**What you are asked to do**.
State the number of lines in these records holding "SLSRKEIAKQVKRVAVSILANLLERLIKSGAADPELIDEIINEVVRILREILGDPEAENRFLARVKELIEEAQ". Say nothing more.

**Dataset content**.
-*-*-
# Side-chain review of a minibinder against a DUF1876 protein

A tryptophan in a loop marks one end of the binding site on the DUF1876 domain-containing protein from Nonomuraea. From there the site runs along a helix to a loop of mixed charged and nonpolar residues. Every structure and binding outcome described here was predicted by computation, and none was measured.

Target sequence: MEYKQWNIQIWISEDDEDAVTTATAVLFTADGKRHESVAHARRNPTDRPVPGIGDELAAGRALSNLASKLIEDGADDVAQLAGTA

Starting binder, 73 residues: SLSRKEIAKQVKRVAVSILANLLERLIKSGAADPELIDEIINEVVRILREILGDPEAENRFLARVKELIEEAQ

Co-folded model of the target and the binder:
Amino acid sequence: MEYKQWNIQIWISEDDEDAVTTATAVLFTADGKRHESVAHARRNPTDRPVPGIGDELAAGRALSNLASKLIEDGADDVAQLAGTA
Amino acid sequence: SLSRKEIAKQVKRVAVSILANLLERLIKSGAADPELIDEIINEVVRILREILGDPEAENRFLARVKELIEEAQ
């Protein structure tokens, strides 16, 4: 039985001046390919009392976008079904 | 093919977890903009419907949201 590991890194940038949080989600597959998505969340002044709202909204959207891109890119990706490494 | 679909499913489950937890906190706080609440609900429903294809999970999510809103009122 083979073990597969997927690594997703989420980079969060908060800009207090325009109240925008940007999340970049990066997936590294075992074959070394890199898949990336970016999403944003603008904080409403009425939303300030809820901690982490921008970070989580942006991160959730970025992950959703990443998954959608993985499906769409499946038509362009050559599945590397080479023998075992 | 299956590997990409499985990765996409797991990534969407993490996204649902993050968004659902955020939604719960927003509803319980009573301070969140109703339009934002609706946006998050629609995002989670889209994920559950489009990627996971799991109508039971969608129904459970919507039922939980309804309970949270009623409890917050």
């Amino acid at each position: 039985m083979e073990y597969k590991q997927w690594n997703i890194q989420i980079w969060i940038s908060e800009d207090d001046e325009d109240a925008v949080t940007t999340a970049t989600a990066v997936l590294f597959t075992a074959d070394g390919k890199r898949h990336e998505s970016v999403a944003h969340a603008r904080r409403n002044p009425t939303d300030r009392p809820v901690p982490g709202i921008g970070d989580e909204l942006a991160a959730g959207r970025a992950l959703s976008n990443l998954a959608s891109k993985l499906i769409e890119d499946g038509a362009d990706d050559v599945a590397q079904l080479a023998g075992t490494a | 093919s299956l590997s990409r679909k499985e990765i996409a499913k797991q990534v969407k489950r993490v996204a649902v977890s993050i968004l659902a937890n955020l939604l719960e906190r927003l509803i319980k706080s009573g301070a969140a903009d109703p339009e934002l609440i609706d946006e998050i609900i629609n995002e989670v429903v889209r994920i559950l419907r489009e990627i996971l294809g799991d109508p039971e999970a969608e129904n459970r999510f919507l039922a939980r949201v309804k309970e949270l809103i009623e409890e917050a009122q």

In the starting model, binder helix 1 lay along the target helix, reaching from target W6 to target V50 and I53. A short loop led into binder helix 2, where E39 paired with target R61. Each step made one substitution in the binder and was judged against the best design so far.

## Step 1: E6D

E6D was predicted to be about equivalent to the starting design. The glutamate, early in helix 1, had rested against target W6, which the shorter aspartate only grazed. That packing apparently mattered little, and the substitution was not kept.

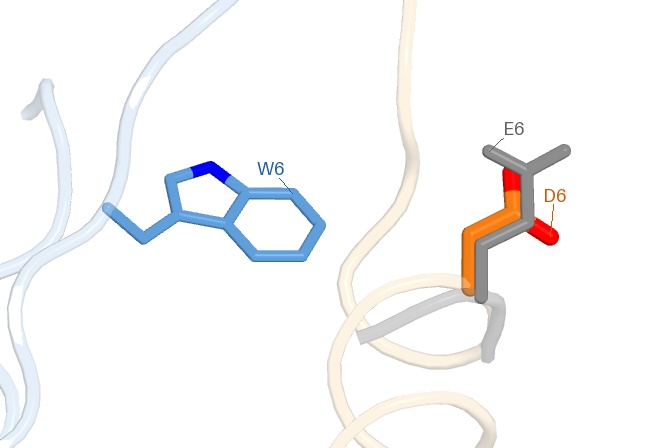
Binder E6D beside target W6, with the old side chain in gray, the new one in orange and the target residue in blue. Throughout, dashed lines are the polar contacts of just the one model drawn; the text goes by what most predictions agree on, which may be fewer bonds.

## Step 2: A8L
-*-*-
**Result for this exercise**.
2